Overview of previous posts here
The social cost economists were only one of the networks and tactics used by the industry. An example of other lobbying is found in the work of James T. Bennett and Thomas J. Di Lorenzo for the Atlas Economic Research Foundation (nowadays the Atlas network)
James T. Bennett, author of CancerScam: The Diversion of Federal Cancer Funds to Politics (co-author: Thomas J. Di Lorenzo) wrote a letter in 1995 to R.J. Reynolds
Again, we see a think tank operating as a front for a tobacco funded book. And while the authors are not part of the social cost economist, just like the economists the authors both are ... libertarians active in numerous think tanks
James T. Bennett is/was associated with the Ludwig von Mises Institute, the Virginia Institute for Public Policy, the John Locke Institute and currently is on the advisory board of the global warming denying Committee for a Constructive Tomorrow
Thomas J. Di Lorenzo from his side has ties with the Independent Institute, Capital Research Center, the Ludwig from Mises Institute, the Property and Freedom Society, the Heartland Institute, the National Center for Policy Analysis, and the Committee for a Constructive Tomorrow
Or in other words: the authors are active in the same kind of thinks as the social cost economists... And both have been working at George Mason University, just like the core-members of the economists network. Something seems rotten there.

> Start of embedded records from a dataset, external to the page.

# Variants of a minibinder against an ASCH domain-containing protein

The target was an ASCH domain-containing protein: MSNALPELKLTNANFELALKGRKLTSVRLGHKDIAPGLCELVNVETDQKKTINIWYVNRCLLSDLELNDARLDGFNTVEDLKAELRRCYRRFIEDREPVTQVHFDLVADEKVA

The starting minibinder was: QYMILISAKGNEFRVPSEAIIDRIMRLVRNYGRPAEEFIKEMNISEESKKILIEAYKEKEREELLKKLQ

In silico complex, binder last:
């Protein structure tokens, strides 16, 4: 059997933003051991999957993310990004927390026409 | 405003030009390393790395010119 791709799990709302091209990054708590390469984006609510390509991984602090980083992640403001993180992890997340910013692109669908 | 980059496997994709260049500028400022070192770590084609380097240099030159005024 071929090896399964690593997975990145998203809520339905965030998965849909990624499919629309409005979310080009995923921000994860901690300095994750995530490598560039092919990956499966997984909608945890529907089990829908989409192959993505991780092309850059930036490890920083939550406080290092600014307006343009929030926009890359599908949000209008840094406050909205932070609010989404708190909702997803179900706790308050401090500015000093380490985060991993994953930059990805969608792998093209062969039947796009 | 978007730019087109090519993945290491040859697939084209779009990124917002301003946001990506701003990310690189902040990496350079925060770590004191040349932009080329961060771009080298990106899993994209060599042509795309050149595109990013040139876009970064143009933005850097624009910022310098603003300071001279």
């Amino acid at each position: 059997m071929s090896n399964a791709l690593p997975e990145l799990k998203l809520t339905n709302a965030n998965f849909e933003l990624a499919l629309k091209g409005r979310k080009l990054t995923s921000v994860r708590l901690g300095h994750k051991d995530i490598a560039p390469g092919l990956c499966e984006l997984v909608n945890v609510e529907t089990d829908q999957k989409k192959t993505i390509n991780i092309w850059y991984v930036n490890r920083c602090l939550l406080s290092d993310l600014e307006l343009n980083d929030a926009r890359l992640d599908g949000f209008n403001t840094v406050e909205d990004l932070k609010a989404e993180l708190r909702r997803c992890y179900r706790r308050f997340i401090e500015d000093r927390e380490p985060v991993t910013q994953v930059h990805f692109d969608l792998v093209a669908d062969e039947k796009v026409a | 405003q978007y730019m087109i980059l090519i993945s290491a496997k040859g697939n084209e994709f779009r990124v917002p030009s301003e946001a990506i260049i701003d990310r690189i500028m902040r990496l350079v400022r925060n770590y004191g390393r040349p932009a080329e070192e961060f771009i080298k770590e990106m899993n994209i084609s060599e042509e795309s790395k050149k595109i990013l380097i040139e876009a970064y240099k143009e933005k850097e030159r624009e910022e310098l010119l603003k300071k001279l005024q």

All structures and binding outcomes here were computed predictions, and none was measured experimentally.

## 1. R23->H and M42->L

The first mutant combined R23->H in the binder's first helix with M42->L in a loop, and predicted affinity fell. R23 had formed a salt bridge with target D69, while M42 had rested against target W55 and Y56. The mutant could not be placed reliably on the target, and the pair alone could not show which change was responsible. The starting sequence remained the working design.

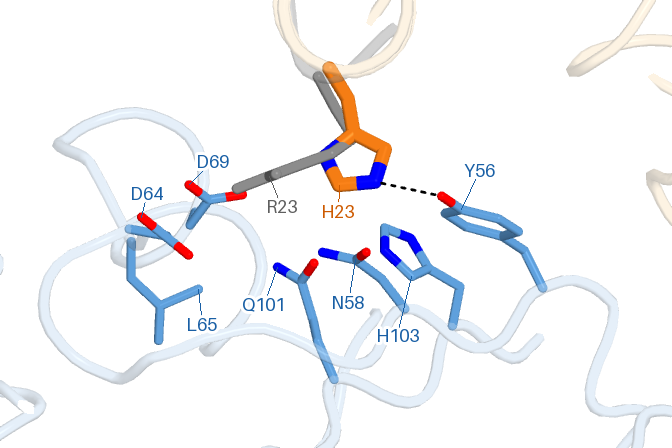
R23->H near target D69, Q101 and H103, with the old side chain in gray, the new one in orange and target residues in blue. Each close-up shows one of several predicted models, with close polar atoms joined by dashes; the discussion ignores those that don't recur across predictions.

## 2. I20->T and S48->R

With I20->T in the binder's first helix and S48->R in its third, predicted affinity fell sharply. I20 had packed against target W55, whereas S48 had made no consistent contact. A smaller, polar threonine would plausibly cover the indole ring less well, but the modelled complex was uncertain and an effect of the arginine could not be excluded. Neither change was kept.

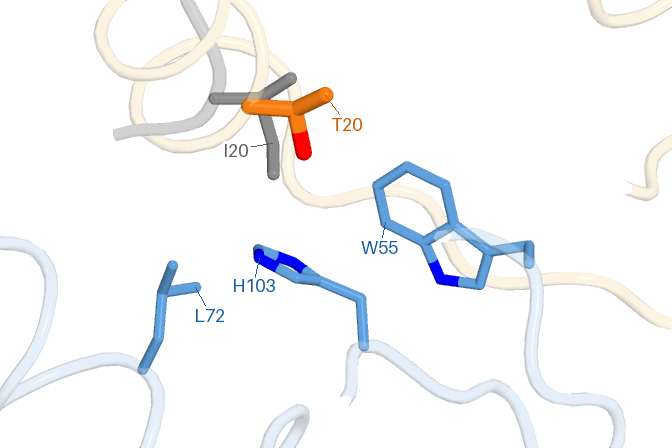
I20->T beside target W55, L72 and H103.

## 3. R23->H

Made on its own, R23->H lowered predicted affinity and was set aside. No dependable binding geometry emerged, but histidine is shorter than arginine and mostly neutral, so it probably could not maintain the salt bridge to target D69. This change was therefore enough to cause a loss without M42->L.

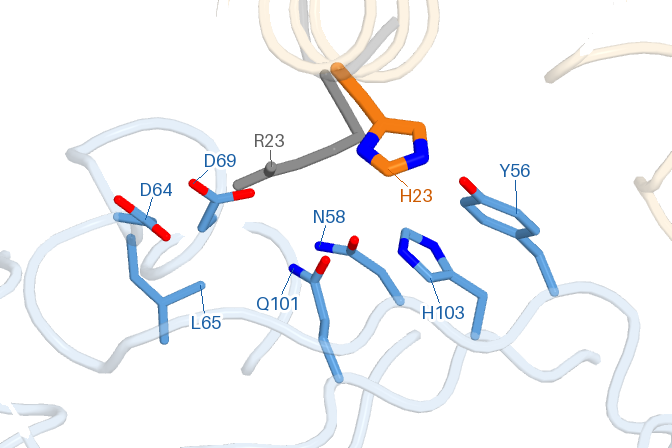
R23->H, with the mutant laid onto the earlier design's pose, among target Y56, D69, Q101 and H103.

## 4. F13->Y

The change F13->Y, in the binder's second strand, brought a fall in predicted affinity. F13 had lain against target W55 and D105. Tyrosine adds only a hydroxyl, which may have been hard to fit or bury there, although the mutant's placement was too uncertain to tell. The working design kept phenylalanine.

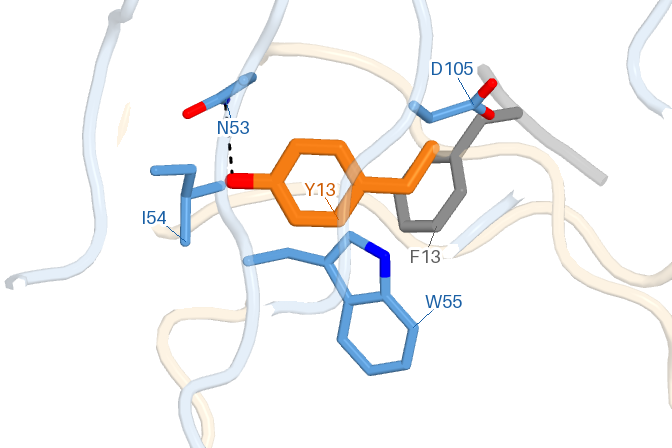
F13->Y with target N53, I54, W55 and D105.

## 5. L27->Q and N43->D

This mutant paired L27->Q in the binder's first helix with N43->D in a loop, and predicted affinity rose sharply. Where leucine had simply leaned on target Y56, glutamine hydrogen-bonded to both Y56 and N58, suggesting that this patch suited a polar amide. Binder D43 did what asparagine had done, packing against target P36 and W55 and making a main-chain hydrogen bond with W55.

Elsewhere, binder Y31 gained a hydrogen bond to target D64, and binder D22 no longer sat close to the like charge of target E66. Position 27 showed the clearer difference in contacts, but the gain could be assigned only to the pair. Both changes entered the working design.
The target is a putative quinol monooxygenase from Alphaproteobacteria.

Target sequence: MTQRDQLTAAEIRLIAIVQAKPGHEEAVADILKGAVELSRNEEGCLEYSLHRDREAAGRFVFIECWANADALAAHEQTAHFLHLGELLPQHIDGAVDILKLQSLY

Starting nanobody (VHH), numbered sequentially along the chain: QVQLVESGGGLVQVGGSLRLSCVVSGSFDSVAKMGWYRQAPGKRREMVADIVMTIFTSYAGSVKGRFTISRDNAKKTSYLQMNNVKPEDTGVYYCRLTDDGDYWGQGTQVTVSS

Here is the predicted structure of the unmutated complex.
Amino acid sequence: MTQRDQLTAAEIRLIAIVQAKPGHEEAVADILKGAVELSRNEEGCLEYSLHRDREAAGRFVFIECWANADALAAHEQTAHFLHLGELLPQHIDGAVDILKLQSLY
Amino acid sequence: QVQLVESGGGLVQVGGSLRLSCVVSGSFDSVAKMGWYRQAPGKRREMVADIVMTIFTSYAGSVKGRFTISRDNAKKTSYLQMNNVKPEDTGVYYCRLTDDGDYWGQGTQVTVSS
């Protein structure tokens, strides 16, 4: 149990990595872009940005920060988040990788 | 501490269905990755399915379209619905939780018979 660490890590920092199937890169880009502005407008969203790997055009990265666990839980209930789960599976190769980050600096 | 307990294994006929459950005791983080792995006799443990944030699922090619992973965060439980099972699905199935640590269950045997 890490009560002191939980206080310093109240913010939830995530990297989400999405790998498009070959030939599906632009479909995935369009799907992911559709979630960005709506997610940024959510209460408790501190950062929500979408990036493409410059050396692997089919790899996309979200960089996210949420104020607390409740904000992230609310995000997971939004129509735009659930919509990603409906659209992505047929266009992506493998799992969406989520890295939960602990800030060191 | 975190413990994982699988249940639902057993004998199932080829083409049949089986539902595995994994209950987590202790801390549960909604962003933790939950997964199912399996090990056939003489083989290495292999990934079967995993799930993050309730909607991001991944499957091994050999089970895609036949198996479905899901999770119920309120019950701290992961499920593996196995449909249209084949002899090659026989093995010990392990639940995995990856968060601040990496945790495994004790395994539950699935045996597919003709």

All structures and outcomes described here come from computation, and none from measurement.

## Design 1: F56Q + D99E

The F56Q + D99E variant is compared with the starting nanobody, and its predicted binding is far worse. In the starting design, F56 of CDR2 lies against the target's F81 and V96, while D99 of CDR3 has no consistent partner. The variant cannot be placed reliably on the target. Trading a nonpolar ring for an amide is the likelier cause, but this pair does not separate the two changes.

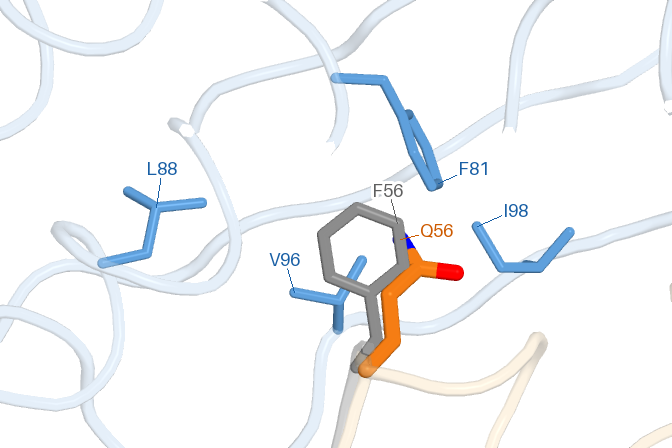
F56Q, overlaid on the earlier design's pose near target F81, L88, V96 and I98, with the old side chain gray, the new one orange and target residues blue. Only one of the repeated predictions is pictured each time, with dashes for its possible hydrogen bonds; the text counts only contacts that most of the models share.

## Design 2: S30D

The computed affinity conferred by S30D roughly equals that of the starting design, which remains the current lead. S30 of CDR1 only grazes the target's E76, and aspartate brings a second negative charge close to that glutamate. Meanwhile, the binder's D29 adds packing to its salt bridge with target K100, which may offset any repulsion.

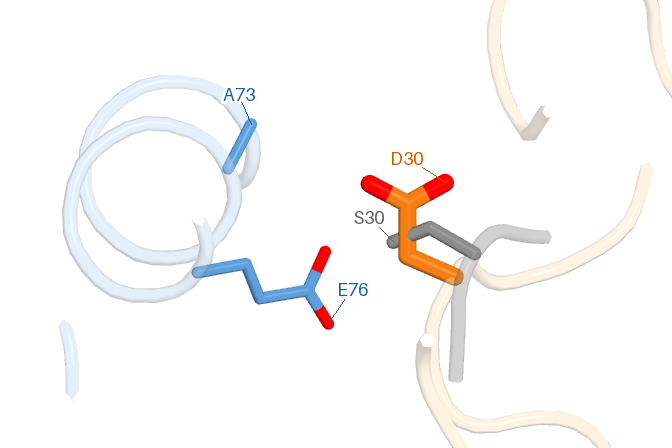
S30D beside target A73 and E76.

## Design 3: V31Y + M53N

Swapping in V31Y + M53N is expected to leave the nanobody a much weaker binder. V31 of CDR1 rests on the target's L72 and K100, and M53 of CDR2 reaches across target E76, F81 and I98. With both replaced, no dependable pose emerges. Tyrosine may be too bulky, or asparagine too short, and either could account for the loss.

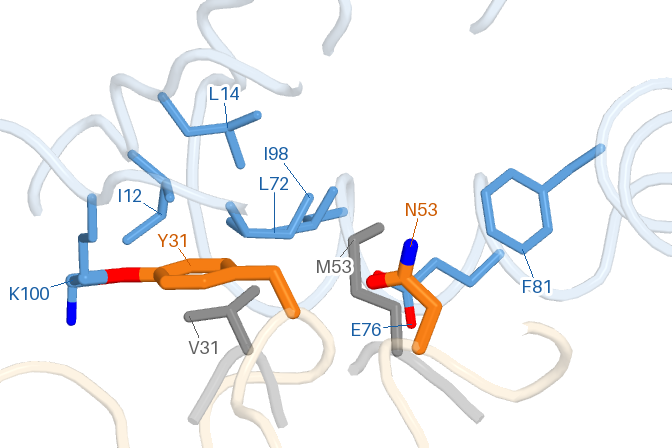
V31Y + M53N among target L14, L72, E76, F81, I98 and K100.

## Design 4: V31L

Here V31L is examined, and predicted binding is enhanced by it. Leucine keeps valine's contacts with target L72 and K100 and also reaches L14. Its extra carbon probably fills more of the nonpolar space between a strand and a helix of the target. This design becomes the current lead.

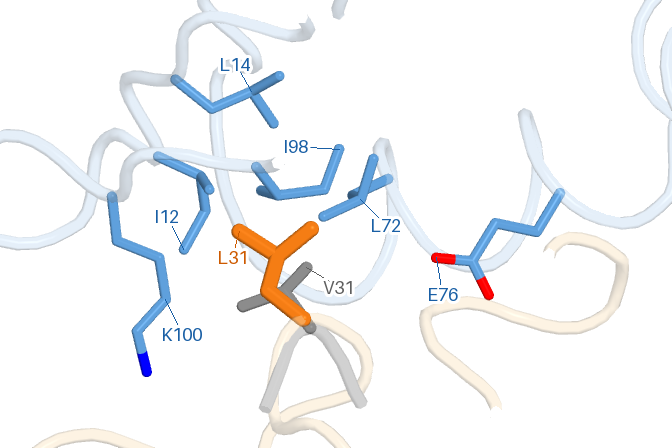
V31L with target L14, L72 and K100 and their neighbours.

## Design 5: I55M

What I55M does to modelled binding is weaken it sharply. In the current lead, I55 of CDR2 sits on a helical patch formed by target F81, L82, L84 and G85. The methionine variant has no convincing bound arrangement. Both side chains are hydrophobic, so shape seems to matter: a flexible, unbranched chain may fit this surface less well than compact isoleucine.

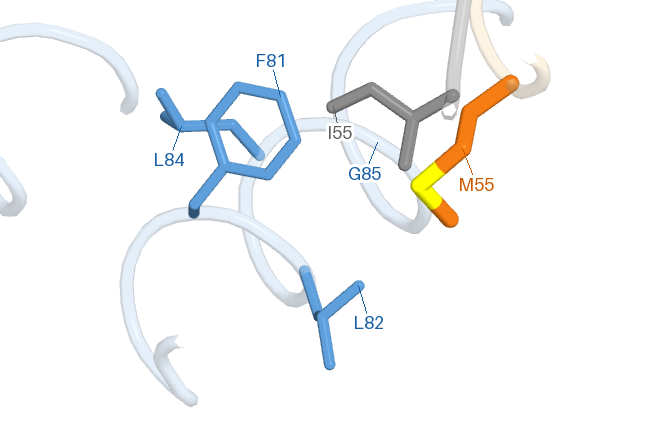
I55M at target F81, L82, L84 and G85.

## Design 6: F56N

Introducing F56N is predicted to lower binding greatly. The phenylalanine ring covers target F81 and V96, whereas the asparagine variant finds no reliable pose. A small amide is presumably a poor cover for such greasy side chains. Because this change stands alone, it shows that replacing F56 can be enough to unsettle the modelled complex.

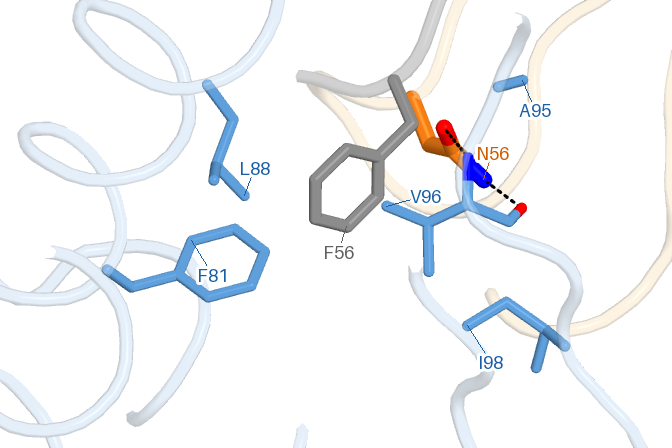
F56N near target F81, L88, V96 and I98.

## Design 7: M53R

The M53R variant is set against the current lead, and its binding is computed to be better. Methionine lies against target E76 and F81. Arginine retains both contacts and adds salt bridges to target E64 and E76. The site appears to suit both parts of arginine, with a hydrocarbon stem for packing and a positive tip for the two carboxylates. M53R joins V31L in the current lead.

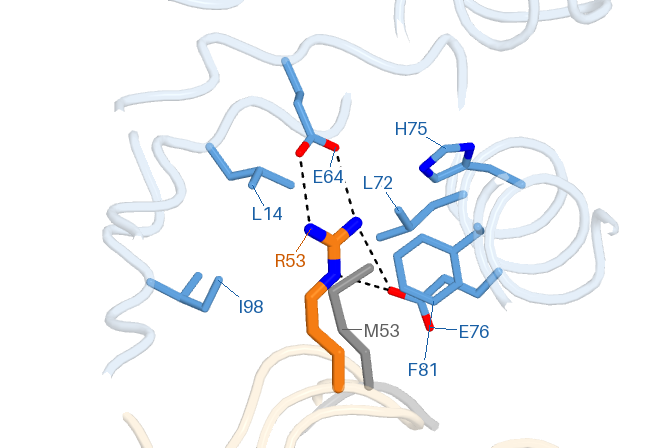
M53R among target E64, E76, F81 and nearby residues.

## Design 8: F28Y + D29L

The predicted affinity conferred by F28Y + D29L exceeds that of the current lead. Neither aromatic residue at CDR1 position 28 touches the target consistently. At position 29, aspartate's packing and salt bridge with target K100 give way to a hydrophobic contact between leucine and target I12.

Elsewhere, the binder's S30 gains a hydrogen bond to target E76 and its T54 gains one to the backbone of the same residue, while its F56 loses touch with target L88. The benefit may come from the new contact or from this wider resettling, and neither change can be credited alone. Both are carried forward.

The industry paid the Atlas Economic Association in 1995 for the book CancerScam, but a year before it also paid $5000 to the Independent Institute for work done by Thomas J. Di Lorenzo, as this letter by the its president Donald J.Theroux demonstrates
And this is how think tanks became one blur of economists/lobbyists, the same think tanks that became the ideological basis for a big part of the American GOP in the early 21st century.